The trading journal is your single most powerful improvement tool. Every consistently profitable professional trader journals. It is not optional — it is the difference between a professional and a gambler.

  • Record Every Trade: Pair, date and time, direction, entry price, SL, TP, result in dollars, R:R achieved, emotional state, and reason for entry
  • Screenshot Charts: Before entry and after exit for every trade. Review weekly to identify recurring pattern mistakes
  • Weekly Review (Sunday): Total trades, total P&L, win rate, best and worst pair, session performance, emotional state patterns. This is non-negotiable
  • Monthly Performance Report: Compare month to month. Are the numbers improving? Which specific areas still need work?

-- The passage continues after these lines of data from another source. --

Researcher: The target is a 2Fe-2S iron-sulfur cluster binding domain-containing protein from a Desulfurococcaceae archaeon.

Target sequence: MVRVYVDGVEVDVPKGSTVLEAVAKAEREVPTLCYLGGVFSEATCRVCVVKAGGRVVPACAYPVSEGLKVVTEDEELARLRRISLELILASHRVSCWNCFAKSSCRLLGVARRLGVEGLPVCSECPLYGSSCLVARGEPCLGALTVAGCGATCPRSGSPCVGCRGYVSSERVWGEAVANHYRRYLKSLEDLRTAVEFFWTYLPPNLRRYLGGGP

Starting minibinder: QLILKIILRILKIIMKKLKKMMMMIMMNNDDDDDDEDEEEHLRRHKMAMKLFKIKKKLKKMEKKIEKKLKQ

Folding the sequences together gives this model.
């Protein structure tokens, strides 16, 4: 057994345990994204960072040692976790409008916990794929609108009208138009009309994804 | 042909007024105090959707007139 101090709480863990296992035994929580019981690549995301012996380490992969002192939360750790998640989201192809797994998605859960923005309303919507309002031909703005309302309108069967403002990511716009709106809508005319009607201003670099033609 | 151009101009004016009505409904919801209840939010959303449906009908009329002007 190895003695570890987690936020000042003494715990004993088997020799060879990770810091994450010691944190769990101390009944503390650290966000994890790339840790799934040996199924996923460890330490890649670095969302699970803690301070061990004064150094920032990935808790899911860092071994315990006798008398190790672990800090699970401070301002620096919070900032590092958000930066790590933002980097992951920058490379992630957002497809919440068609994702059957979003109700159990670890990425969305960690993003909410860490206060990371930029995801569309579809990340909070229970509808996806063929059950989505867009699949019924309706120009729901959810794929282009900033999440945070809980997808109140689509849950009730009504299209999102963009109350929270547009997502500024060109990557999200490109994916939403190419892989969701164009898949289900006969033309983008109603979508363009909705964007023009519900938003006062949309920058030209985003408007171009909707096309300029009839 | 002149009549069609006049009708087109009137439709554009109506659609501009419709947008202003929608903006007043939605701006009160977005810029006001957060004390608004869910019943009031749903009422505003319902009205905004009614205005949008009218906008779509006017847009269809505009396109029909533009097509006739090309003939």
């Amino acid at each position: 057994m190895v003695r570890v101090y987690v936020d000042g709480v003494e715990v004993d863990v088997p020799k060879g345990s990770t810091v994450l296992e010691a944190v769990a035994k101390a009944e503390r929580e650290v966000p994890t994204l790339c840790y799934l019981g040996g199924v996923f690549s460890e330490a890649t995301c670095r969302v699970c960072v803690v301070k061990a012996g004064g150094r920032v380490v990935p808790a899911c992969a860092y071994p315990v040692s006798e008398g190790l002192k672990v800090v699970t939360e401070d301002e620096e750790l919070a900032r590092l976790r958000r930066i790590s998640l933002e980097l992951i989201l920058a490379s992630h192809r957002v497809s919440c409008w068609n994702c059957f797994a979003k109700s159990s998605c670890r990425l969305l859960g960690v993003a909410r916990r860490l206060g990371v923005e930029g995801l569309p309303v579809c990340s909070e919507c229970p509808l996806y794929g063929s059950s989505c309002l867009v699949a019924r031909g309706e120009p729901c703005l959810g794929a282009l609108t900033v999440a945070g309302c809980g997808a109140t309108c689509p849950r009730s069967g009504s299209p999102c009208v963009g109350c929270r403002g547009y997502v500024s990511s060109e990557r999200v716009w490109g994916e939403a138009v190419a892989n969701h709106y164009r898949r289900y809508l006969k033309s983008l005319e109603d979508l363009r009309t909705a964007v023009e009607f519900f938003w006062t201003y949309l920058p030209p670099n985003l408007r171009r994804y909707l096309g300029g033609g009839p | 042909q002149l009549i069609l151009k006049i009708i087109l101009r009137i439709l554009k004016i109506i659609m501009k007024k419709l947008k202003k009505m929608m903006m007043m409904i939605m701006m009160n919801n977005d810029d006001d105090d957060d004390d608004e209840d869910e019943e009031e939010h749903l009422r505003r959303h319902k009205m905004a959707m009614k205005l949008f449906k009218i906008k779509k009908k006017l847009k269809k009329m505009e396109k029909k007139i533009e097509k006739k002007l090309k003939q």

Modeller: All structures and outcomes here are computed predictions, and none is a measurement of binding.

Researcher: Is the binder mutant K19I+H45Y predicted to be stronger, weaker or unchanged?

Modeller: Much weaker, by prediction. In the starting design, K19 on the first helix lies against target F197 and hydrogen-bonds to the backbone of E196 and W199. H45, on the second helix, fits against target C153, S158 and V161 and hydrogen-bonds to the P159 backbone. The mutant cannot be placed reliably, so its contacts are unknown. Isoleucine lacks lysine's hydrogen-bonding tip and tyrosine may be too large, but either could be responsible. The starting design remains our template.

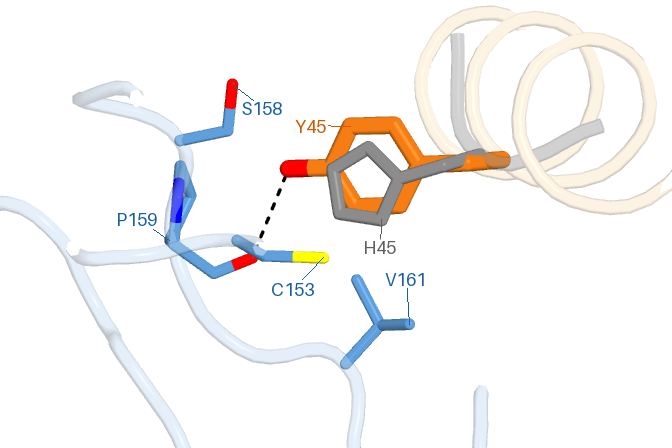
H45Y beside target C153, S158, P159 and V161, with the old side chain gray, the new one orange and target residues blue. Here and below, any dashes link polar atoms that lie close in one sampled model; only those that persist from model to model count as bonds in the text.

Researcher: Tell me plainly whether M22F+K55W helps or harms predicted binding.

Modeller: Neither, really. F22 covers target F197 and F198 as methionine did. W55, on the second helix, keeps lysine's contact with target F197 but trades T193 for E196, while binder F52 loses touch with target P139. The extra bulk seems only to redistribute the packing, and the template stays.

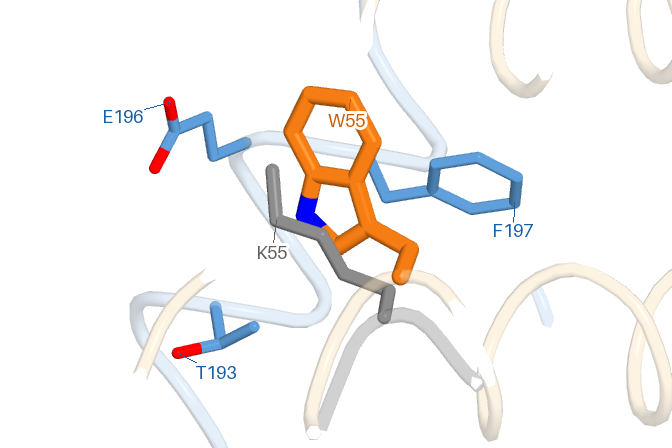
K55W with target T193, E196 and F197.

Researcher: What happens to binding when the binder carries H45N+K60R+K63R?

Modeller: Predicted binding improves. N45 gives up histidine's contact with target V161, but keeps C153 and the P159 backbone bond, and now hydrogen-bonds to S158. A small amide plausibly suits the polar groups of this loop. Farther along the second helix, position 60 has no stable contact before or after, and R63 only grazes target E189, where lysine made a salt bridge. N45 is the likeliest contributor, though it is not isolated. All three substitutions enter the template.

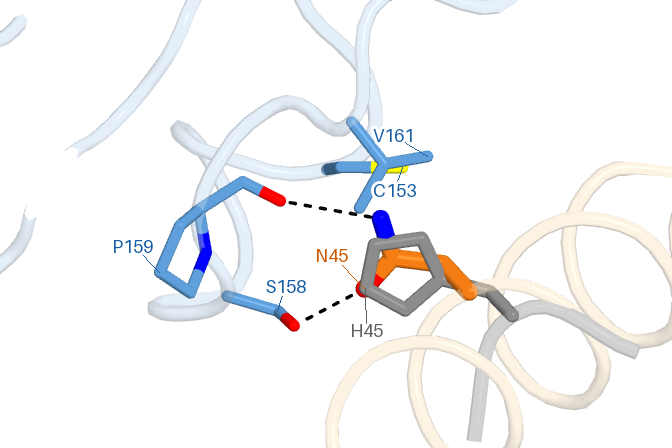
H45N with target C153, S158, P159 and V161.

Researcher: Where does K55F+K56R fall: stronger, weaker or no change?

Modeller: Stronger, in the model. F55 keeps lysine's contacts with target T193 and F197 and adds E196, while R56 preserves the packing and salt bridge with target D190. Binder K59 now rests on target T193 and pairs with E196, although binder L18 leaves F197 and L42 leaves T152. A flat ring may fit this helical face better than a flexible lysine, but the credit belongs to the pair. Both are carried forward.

  • Find Your Best Setup: After 50+ journal entries, the data will clearly show which setups have your highest win rate. Focus exclusively on those
  • Track Emotional State: Were you calm, anxious, confident, frustrated before taking the trade? Emotional state directly and measurably impacts decision quality
  • Identify Best Session: Are you statistically better during London or New York? Morning or afternoon? Only journaling reveals this objective data
  • Weekly Improvement List: Based on data — write 3 specific things to improve next week. Not feelings — actual data from your journal numbers
💡 30-Day Challenge: Journal every single trade for 30 days straight without missing one. At the end of 30 days, you will know more about your own trading than any course, mentor, or paid signal service could ever teach you.